When $11,000,000 Was Required to Upgrade Aircraft Despite Structural Complexity, First National Designed a Solution.
Aviation finance

The Client:

A hospitality management group operating luxury hotels, resorts, and commercial spaces across the Southeast, the company has built a portfolio of high-end properties that demand constant executive oversight, property visits, and coordination across multiple locations. Operating in the competitive luxury hospitality sector where property condition, guest experience, and management responsiveness determine occupancy rates and revenue performance, leadership recognized that efficient executive travel was essential to maintaining operational standards across geographically dispersed assets. The company’s cooperative ownership structure—while providing strategic and financial benefits—introduced unique complexity to financial reporting and asset allocation processes that would complicate any significant capital transaction, particularly one involving specialized assets like private aircraft.

The Challenge:

The hospitality group faced multiple layers of complexity that made traditional aircraft financing nearly impossible. The company was transitioning from one aircraft to another, creating tight timing constraints that required close coordination with both the seller of the new aircraft and existing lenders to avoid operational gaps in executive travel capabilities. The target aircraft was a high-value, highly specialized asset that presented complex underwriting and resale considerations traditional lenders struggled to evaluate, particularly given the niche market for this specific aircraft type. Compounding these challenges, the purchase required creating a new entity with no existing financial track record to underwrite—a structure that immediately disqualified most traditional financiers who rely on historical performance data. Most problematically, the cooperative ownership model introduced unique risk factors and governance complexities around decision-making authority, asset ownership, and financial obligations that made conventional lenders hesitant to proceed despite the underlying strength of the hospitality operations and the strategic necessity of the aircraft for managing the property portfolio.

Solution:

First National Capital recognized that beneath the structural complexity lay a fundamentally strong hospitality business with legitimate operational needs and the financial capacity to support aircraft ownership.

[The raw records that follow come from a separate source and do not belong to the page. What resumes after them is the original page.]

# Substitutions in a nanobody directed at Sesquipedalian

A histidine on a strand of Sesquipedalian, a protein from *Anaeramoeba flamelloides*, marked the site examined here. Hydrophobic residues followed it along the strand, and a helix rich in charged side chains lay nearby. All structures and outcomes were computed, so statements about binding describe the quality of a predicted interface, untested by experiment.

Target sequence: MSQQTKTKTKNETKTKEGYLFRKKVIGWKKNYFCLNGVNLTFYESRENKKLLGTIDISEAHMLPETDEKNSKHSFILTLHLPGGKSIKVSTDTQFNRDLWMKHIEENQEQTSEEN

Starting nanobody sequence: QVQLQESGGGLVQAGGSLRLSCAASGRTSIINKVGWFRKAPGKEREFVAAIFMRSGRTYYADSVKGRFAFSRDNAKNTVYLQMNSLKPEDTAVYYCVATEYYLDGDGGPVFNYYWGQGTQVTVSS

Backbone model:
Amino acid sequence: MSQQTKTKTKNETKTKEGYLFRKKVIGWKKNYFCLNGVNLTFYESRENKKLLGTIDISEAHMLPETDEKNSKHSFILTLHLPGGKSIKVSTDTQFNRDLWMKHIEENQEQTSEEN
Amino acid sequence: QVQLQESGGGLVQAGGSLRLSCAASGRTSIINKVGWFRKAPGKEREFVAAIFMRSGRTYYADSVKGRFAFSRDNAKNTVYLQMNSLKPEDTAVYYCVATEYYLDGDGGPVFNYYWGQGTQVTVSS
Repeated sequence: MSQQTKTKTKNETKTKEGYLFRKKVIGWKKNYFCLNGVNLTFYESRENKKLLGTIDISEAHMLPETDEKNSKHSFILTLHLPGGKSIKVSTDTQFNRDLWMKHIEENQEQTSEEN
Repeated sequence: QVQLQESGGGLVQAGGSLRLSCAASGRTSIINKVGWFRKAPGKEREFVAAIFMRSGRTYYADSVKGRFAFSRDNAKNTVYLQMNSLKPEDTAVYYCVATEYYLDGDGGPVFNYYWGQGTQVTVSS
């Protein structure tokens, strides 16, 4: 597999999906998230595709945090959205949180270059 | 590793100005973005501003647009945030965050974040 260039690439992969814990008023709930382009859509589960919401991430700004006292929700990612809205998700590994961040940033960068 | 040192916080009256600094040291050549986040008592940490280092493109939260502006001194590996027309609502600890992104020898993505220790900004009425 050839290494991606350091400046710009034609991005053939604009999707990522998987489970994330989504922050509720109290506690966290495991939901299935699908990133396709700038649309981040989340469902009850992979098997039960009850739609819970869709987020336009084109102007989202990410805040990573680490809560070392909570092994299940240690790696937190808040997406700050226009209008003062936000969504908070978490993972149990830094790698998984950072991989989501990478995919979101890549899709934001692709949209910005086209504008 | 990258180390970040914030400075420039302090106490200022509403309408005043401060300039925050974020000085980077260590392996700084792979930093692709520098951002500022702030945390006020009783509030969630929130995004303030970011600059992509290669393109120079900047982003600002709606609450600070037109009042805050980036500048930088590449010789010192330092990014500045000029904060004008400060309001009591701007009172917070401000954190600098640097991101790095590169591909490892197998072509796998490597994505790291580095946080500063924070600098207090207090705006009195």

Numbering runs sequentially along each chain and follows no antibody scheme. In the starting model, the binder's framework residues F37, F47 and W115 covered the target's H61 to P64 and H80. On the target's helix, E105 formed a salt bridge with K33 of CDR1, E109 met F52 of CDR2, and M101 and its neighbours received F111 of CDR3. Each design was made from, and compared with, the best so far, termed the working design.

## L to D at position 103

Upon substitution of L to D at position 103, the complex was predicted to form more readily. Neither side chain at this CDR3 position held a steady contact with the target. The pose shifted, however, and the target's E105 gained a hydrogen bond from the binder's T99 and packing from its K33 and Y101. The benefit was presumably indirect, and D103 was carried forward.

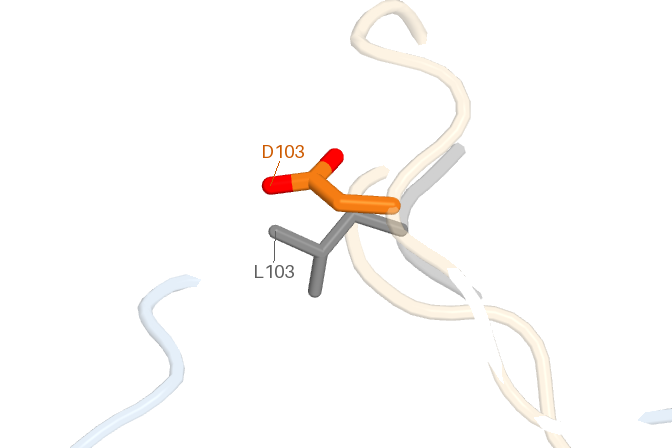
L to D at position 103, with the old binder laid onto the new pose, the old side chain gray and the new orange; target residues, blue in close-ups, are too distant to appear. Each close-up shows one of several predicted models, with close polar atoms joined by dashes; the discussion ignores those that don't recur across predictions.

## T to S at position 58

FNC approved $11 million in financing and worked closely with the company throughout the aircraft sourcing and selection process, providing aviation market expertise to ensure the chosen aircraft matched operational requirements and represented sound value. Understanding the importance of working within the existing capital structure, First National served as an extension of the company’s senior lender, supplementing the capital structure with transaction-specific expertise and flexible terms that addressed the unique challenges traditional lenders couldn’t accommodate. The financing was structured with progress payments that enabled the company to align capital deployment with its operational ramp-up and transition schedule, avoiding the need for large upfront capital outlays that could have strained liquidity during the aircraft transition period. First National provided a flexible lease arrangement that supported the group’s gradual integration of the new aircraft while preserving liquidity across broader business operations, ensuring the hospitality properties maintained the working capital necessary for seasonal operations and property improvements. Despite the structural complexities around cooperative ownership, new entity formation, and specialized aircraft considerations, the transaction closed smoothly and positioned the management team to better support their growing hospitality portfolio with enhanced executive travel capabilities.